(INPUT MATERIAL Opens)

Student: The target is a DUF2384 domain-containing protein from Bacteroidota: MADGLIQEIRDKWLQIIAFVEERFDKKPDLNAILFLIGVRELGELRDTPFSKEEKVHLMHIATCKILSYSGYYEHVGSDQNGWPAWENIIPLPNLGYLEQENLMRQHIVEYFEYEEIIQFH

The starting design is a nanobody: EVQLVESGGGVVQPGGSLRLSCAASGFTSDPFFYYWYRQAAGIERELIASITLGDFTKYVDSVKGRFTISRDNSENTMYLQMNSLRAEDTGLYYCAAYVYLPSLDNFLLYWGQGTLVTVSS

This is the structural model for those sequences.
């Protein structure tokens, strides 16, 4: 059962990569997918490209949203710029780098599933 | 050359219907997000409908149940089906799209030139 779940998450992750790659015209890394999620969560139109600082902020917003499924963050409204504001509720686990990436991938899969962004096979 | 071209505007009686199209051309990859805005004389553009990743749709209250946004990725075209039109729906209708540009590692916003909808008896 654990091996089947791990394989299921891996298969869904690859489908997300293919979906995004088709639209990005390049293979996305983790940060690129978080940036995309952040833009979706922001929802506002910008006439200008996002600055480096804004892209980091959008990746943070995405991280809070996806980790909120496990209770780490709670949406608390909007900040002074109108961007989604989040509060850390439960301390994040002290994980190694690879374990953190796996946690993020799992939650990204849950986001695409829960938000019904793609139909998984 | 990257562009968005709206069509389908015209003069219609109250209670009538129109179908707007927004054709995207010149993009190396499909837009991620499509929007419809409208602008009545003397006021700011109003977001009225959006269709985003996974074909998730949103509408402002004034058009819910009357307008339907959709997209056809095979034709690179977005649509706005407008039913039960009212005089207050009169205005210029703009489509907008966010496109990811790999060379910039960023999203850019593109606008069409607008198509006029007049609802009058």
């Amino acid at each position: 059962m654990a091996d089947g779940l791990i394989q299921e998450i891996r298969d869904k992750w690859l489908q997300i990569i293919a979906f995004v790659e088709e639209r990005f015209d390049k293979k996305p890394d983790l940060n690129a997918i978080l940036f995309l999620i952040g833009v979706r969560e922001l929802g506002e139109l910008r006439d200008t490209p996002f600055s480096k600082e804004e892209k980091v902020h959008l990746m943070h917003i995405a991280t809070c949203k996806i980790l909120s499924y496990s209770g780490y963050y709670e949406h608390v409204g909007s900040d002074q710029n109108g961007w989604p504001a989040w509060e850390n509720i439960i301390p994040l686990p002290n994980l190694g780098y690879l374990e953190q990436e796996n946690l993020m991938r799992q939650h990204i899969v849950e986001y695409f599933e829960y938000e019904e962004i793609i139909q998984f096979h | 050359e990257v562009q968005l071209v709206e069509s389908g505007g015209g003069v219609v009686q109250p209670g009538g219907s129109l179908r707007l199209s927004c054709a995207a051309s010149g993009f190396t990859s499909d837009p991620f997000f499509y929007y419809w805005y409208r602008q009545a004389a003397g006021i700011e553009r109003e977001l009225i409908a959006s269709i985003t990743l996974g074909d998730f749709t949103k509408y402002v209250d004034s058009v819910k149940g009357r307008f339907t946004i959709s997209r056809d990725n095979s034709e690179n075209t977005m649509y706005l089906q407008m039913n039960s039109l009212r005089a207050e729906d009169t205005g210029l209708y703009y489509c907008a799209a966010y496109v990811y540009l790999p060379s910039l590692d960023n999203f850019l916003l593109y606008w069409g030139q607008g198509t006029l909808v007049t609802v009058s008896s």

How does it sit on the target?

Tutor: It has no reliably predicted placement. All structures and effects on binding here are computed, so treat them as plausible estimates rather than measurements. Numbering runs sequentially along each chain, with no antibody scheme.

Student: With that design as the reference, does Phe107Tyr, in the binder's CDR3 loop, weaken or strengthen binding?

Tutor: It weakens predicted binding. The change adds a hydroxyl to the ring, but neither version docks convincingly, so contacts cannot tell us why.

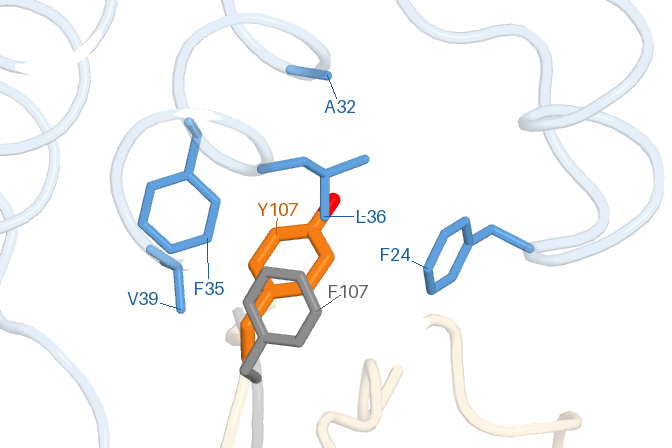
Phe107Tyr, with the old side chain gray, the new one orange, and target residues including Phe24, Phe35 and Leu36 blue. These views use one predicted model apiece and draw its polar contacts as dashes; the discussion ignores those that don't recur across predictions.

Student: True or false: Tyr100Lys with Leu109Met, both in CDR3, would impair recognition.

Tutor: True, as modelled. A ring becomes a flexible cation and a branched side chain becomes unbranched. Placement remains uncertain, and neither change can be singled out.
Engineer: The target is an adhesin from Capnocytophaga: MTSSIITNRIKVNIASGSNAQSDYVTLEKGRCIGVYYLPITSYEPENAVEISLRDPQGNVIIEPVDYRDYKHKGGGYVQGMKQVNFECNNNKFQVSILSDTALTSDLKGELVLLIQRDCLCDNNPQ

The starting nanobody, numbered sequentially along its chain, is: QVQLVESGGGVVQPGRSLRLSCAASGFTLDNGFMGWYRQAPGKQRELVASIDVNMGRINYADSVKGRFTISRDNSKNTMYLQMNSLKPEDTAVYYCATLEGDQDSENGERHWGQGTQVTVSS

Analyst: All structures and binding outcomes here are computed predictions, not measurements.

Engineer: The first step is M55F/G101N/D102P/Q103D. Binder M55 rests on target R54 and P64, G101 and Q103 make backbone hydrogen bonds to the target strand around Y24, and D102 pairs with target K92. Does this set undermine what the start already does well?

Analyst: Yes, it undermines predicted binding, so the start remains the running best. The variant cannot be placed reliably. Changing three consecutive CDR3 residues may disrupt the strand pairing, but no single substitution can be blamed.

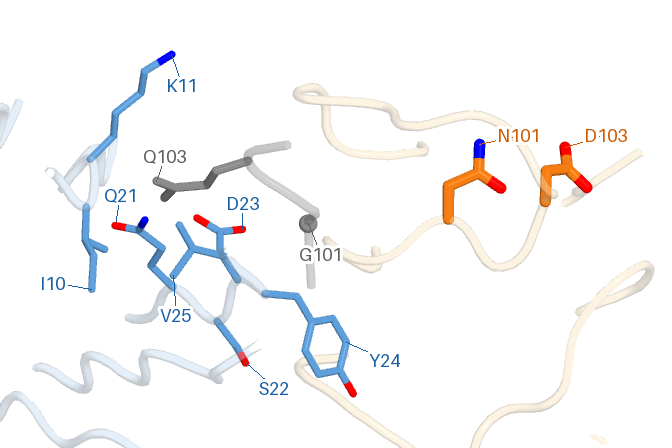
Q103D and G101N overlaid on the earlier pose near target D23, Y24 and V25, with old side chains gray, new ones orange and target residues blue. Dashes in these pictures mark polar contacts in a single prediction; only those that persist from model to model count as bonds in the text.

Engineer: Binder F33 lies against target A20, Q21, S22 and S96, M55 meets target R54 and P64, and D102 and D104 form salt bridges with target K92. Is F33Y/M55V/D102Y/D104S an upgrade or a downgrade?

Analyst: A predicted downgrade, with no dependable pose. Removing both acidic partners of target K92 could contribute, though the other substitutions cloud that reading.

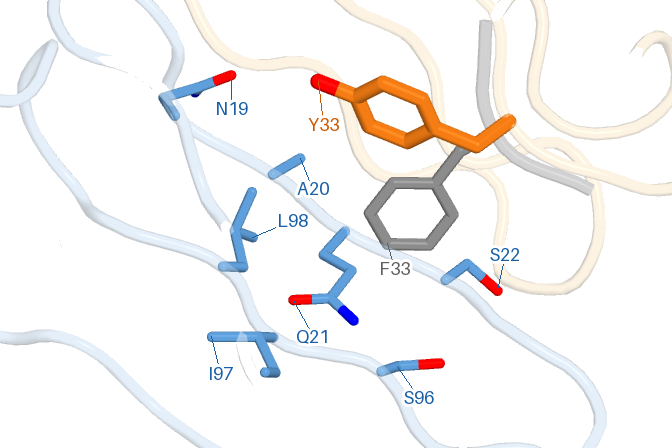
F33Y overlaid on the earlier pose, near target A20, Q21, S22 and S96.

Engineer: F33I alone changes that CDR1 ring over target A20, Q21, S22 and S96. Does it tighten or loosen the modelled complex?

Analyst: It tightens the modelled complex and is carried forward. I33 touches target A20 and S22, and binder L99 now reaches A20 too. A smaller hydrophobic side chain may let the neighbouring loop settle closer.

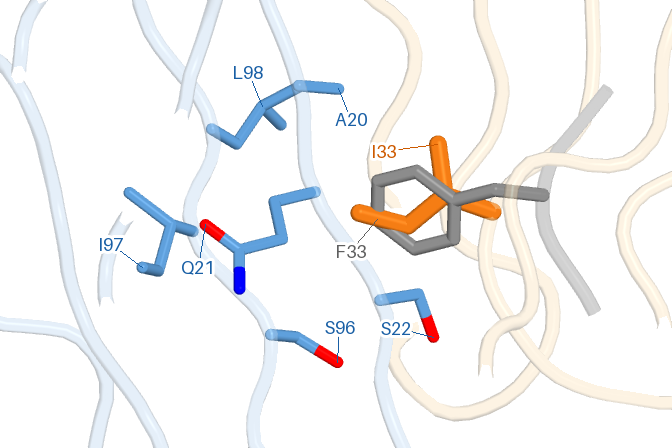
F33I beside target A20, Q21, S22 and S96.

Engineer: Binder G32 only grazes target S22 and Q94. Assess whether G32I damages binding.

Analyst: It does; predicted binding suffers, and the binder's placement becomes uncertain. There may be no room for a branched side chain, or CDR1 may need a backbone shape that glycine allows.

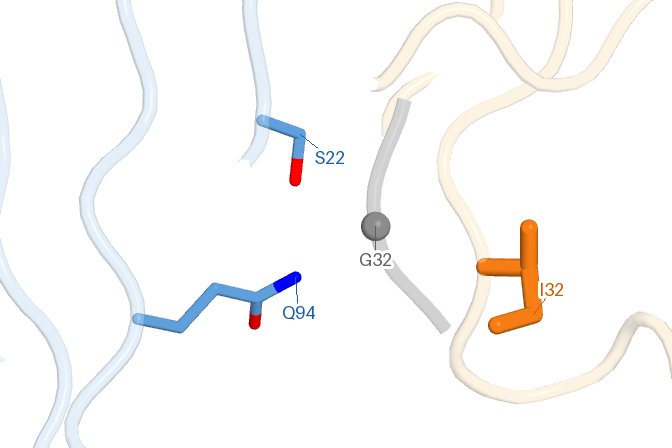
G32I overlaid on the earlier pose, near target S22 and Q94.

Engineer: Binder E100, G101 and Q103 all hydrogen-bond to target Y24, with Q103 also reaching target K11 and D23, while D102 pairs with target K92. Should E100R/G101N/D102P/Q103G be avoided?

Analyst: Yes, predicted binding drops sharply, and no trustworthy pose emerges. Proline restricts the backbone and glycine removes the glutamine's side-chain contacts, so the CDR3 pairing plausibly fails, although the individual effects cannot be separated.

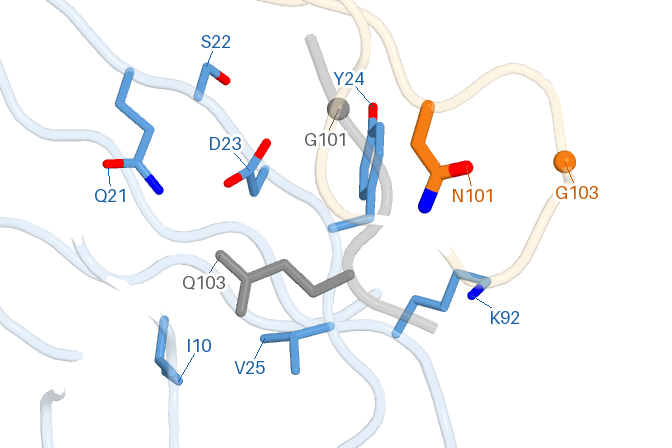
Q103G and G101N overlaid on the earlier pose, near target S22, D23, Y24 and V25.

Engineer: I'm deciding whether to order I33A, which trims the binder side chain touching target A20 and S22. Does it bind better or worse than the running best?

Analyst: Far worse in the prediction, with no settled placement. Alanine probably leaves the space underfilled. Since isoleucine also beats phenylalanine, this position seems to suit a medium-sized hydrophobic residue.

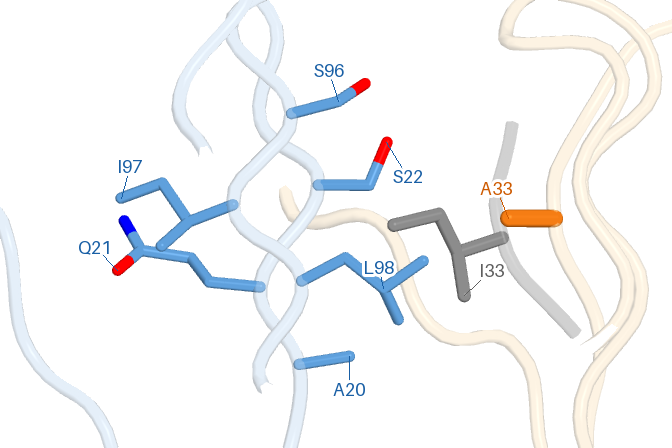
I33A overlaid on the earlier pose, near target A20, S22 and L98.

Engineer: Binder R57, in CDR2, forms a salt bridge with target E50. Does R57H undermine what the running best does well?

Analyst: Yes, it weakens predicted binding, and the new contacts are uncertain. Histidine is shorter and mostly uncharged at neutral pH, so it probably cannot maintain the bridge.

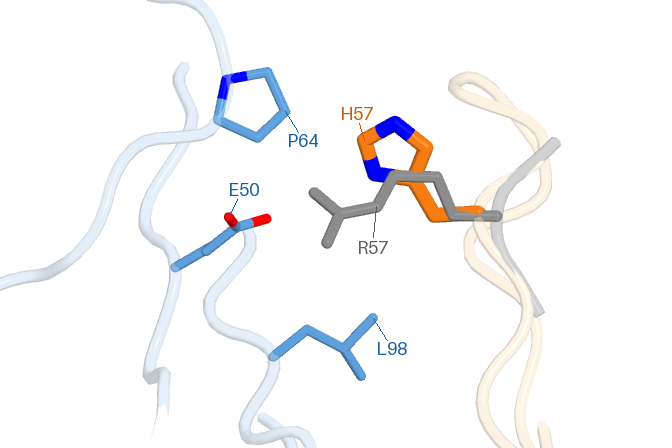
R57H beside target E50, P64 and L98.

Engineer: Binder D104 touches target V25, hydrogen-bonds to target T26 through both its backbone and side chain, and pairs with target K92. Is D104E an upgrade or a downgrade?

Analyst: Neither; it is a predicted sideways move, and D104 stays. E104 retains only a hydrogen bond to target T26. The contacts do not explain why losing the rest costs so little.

(INPUT MATERIAL Closes)
(INPUT MATERIAL Opens)

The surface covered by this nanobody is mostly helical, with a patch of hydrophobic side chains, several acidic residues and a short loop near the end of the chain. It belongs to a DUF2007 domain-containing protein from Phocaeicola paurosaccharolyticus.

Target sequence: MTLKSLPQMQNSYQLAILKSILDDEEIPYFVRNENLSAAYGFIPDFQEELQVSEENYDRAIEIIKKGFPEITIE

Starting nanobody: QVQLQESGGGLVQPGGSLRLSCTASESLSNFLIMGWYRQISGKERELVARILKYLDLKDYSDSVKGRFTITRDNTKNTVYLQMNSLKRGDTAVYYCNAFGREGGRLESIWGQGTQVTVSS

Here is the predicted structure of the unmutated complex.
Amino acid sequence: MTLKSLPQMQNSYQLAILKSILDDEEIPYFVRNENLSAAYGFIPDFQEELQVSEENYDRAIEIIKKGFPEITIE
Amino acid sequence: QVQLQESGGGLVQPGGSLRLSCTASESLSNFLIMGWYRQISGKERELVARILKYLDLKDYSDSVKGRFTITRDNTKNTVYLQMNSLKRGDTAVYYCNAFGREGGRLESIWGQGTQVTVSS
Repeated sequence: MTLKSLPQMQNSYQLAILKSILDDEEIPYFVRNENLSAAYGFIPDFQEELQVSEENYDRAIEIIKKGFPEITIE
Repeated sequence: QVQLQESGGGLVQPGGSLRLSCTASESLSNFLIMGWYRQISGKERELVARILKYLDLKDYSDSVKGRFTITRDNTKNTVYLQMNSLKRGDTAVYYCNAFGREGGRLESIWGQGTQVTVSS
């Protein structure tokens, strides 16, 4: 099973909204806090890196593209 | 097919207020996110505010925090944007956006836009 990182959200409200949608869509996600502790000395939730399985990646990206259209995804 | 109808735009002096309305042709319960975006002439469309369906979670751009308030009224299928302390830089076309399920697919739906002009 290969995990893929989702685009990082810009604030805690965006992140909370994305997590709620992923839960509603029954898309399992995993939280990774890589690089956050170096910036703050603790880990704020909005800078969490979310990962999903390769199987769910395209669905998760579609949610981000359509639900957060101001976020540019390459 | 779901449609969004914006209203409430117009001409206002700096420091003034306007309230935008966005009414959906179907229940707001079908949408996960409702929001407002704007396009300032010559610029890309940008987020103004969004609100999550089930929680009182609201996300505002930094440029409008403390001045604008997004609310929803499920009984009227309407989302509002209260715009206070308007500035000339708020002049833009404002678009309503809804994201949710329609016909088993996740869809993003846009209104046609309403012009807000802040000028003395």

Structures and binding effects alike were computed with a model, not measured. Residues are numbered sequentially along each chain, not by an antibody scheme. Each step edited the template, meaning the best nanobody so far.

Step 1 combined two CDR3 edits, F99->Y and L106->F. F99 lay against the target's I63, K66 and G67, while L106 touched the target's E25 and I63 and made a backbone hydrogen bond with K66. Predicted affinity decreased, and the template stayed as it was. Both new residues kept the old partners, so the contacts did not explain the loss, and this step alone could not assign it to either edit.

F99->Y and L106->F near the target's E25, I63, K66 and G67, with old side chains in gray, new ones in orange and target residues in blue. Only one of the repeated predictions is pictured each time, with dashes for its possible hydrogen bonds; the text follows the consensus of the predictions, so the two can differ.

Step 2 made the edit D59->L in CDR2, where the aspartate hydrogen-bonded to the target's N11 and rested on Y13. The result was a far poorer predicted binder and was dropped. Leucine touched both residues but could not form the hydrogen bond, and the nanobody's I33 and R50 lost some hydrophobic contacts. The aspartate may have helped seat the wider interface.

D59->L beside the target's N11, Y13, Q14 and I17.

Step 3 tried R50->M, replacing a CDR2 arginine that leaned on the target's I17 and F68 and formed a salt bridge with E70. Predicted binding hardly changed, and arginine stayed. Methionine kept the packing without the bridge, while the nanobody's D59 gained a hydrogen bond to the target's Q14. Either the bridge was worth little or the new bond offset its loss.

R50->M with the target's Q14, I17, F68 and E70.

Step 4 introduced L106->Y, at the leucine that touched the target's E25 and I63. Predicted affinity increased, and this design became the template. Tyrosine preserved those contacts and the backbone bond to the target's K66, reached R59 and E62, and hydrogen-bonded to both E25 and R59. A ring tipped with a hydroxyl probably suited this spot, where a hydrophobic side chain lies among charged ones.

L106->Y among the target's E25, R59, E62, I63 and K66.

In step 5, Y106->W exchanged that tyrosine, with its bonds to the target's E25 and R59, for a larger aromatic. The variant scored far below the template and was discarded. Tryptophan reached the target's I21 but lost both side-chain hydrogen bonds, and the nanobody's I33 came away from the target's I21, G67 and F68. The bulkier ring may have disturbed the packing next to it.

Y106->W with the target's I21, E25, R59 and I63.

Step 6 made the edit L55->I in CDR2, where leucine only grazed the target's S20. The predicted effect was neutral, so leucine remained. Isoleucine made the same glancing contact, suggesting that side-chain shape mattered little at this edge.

(INPUT MATERIAL Closes)
(INPUT MATERIAL Opens)

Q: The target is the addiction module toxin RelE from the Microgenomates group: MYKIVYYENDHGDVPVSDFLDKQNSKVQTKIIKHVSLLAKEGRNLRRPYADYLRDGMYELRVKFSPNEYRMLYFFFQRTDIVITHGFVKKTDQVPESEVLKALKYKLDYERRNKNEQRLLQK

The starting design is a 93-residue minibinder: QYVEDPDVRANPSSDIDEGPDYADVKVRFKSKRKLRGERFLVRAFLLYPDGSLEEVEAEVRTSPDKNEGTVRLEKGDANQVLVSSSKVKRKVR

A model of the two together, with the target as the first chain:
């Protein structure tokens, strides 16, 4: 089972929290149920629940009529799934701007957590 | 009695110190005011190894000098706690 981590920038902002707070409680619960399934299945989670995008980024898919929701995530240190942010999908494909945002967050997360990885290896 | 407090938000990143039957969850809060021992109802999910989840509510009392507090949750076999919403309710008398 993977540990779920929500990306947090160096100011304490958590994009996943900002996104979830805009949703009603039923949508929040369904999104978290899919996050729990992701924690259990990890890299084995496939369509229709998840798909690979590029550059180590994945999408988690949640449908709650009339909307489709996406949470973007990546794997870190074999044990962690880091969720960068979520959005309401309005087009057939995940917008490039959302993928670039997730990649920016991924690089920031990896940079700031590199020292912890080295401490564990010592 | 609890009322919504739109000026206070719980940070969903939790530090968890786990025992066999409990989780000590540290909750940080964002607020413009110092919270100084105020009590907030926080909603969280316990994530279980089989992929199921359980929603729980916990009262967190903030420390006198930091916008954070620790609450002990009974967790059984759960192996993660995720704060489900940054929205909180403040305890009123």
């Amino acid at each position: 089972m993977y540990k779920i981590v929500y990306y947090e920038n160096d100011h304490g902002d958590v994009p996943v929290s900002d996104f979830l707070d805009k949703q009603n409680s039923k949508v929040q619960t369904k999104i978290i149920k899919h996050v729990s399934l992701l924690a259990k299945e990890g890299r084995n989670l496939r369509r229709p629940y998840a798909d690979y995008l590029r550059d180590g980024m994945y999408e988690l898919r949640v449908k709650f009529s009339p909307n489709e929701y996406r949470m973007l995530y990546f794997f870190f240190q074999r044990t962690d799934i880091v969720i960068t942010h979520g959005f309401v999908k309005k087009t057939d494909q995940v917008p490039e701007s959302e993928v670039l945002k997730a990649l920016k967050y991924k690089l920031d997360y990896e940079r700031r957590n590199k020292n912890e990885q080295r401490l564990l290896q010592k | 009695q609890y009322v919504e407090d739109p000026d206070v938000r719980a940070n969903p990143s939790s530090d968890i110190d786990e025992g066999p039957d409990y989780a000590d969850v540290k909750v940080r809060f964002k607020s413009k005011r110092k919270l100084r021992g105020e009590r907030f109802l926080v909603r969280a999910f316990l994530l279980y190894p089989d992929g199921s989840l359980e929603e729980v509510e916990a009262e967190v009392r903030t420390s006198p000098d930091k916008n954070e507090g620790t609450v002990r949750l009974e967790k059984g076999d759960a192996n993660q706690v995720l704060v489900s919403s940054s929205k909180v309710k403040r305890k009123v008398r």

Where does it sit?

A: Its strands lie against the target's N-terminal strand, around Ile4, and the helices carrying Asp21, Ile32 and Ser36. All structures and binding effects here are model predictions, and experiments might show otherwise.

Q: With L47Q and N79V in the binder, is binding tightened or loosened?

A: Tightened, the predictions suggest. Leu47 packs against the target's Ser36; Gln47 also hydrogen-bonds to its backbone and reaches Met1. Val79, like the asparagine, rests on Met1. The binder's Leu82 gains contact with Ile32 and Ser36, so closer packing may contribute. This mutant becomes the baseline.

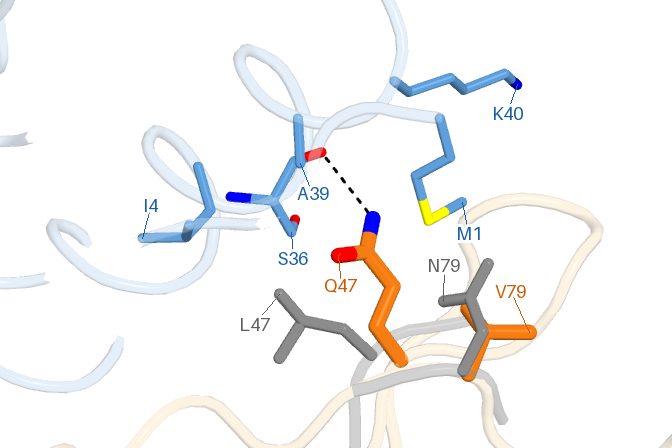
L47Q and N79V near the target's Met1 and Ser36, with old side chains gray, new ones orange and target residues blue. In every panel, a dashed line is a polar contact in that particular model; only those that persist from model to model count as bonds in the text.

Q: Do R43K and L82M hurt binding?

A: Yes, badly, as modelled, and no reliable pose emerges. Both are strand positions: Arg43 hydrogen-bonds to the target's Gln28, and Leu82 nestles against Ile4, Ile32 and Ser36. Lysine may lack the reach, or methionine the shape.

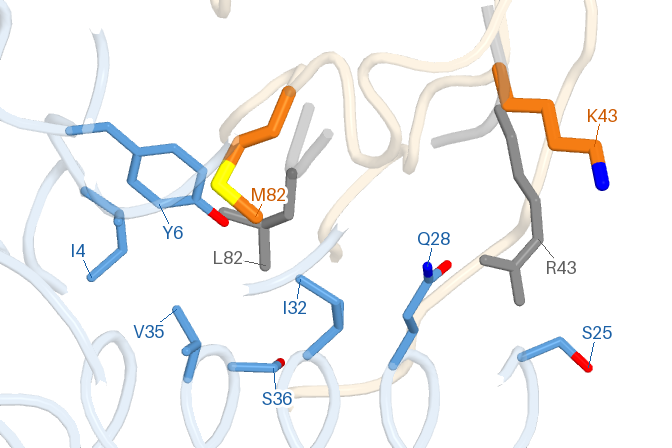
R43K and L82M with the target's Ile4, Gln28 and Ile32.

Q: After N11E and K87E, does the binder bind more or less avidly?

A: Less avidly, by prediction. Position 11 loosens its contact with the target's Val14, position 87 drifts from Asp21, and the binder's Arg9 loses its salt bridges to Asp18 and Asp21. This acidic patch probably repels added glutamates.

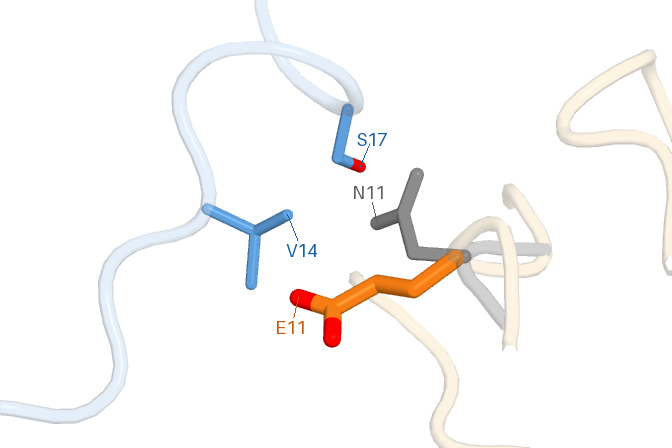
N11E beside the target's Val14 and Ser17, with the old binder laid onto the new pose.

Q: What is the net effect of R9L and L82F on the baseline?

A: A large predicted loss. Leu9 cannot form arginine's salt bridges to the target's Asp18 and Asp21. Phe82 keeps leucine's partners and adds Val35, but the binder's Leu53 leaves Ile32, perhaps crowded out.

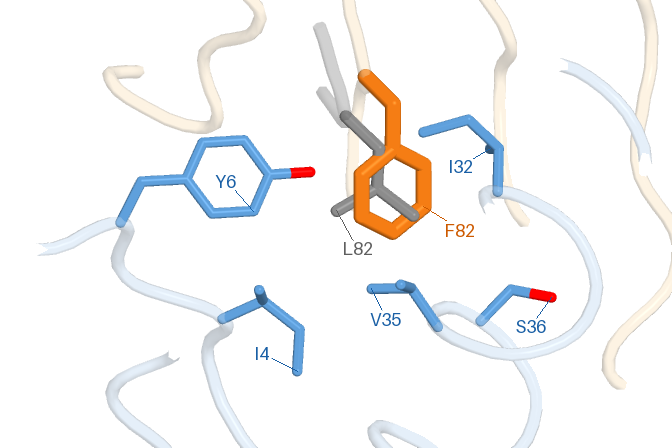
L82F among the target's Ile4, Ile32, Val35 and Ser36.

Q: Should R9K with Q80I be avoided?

(INPUT MATERIAL Closes)

Out of the listing above, reproduce exactly the lines from the one with "Q: The target" up to and including the one with "A model of the".

Q: The target is the addiction module toxin RelE from the Microgenomates group: MYKIVYYENDHGDVPVSDFLDKQNSKVQTKIIKHVSLLAKEGRNLRRPYADYLRDGMYELRVKFSPNEYRMLYFFFQRTDIVITHGFVKKTDQVPESEVLKALKYKLDYERRNKNEQRLLQK

The starting design is a 93-residue minibinder: QYVEDPDVRANPSSDIDEGPDYADVKVRFKSKRKLRGERFLVRAFLLYPDGSLEEVEAEVRTSPDKNEGTVRLEKGDANQVLVSSSKVKRKVR

A model of the two together, with the target as the first chain:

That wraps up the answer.